Using the subsitution $u = \tan \left(\frac{x}{2}\right)$, we get:

$$\int \frac{1}{\sin x} \, \mathrm{d}x = \ln \left(\tan \left(\frac{x}{2}\right)\right) + \mathrm{C}$$

Combine this result with the use of integration by parts, specifically, let $u= x \implies \mathrm{d}u = \mathrm{d}x$ and $\mathrm{d}v = \frac{1}{\sin x}$.
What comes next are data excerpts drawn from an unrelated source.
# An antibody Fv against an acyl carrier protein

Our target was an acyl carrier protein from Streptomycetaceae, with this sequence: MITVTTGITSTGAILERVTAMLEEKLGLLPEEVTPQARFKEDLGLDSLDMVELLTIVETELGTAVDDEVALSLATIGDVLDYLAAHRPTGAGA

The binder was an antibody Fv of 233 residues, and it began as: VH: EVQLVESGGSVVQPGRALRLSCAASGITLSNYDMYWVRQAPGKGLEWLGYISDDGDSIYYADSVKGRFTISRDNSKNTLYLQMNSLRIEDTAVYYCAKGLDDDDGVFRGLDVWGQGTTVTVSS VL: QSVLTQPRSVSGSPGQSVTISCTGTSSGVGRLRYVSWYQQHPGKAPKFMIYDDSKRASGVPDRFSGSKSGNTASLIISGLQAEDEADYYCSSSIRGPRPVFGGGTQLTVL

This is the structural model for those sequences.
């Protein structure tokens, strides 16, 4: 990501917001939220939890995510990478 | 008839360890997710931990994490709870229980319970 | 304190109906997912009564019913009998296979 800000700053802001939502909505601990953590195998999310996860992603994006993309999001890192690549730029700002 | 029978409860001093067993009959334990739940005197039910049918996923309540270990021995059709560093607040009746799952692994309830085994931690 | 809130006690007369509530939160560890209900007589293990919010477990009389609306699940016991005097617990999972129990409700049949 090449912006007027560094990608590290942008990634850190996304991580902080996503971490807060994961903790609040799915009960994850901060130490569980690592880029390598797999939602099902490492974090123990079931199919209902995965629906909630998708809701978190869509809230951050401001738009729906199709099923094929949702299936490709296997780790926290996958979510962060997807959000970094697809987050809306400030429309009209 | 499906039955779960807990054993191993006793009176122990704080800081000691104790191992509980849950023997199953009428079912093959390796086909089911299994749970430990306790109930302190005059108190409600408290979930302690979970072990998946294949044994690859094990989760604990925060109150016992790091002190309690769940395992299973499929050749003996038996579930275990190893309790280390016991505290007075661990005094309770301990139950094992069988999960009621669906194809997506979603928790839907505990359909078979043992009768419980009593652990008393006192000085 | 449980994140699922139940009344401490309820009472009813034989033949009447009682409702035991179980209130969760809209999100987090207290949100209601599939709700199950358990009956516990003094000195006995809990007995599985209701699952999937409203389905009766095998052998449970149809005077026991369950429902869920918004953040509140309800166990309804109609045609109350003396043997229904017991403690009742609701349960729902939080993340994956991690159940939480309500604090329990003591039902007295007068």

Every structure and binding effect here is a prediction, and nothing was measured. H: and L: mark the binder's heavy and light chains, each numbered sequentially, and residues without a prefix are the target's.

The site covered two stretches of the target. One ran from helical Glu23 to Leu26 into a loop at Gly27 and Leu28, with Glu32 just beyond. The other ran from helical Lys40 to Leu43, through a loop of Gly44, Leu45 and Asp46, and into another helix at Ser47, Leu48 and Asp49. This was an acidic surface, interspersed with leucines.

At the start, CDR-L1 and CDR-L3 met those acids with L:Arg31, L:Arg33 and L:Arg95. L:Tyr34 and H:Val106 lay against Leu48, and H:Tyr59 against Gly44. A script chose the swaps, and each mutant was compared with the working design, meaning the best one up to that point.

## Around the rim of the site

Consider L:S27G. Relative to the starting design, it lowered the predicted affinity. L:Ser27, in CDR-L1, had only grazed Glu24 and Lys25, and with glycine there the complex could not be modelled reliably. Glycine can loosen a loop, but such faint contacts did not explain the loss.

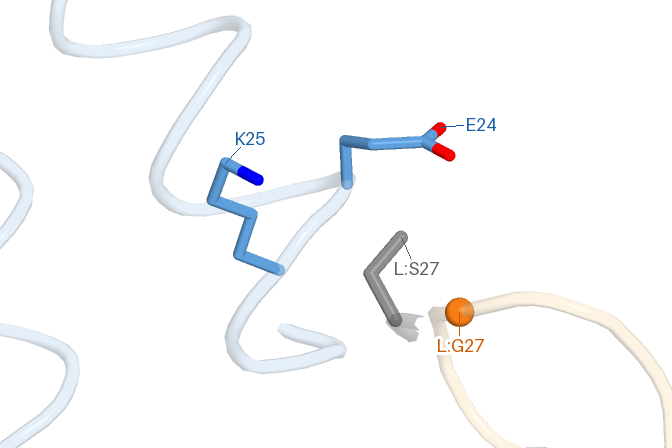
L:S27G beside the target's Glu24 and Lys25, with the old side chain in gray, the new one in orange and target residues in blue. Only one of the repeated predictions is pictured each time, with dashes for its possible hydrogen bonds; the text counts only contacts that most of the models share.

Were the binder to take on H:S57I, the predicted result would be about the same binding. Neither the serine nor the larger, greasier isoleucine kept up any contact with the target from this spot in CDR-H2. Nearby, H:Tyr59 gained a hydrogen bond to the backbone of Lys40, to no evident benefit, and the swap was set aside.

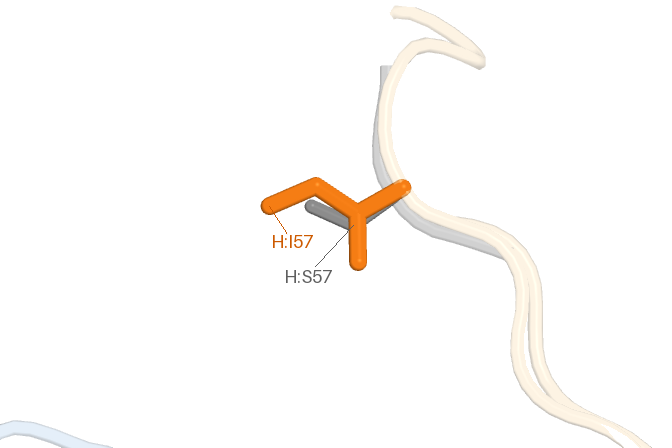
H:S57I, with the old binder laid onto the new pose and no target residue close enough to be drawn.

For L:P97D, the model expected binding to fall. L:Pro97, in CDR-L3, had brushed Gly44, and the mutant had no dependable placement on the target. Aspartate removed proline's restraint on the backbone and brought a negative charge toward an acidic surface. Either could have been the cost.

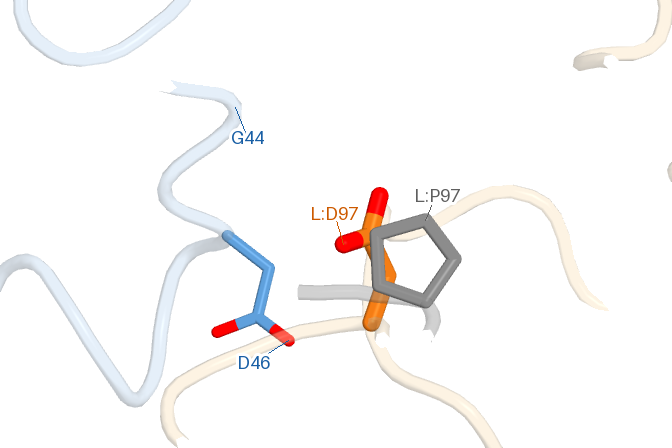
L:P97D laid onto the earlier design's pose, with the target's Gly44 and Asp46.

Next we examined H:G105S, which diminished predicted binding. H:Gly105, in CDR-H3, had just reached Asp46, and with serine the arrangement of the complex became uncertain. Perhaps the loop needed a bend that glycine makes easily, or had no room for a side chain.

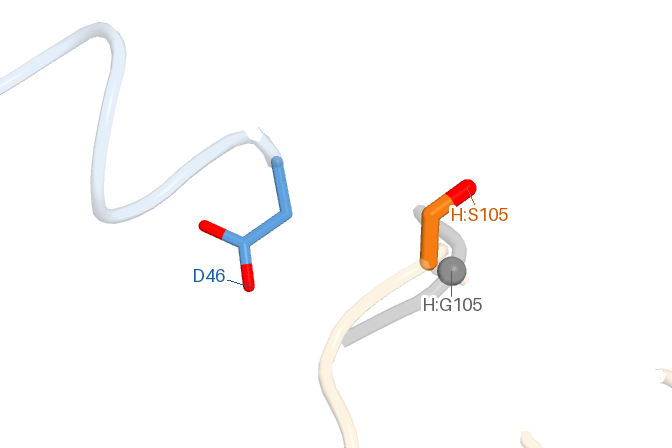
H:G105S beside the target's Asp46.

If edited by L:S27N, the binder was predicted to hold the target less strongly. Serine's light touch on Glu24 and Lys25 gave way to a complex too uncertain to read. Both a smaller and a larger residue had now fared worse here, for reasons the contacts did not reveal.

Using integration by parts with the above , we get that $$\int \frac{x}{\sin x} \, \mathrm{d}x = x \ln \left(\tan \left(\frac{x}{2}\right)\right) + \int \ln \left(\tan \left(\frac{x}{2}\right)\right) \, \mathrm{d}x$$

The above evaluates to

$$i\left(\mathrm{Li}_2(e^{-ix}) - \mathrm{Li}_2 (e^{ix})\right) + x \left(\ln(1-e^{ix}) - \ln(1+e^{ix})\right) + \mathrm{C}.$$

Where $\mathrm{Li}_2$ is the Polylogarithm function.

Answer 3

Why is it non-integrable ?

The answer to this question is given by Liouville's theorem and the Risch algorithm. However, understanding them requires advanced knowledge of abstract algebra, such as $($ differential $)$ Galois theory, for instance.

Answer 4

Using $u=\tan(x/2)$ so that $\sin(x)=\frac{2u}{1+u^2}$, $\mathrm{d}x=\frac{2\,\mathrm{d}u}{1+u^2}$ $$ \begin{align} &\int\frac{x}{\sin(x)}\,\mathrm{d}x\\ &=2\int\frac{\arctan(u)}u\,\mathrm{d}u\\ &=2\sum_{k=0}^\infty(-1)^k\int\frac{u^{2k}}{2k+1}\,\mathrm{d}u\\ &=2\sum_{k=0}^\infty(-1)^k\frac{u^{2k+1}}{(2k+1)^2}+C\\ &=\frac{\mathrm{Li}_2(iu)-\mathrm{Li}_2(-iu)}i+C\\[6pt] &=\frac{\mathrm{Li}_2(i\tan(x/2))-\mathrm{Li}_2(-i\tan(x/2))}i+C \end{align} $$ where $\mathrm{Li}_2(x)=\sum\limits_{k=1}^\infty\frac{x^k}{k^2}$ is the Dilogarithm Function.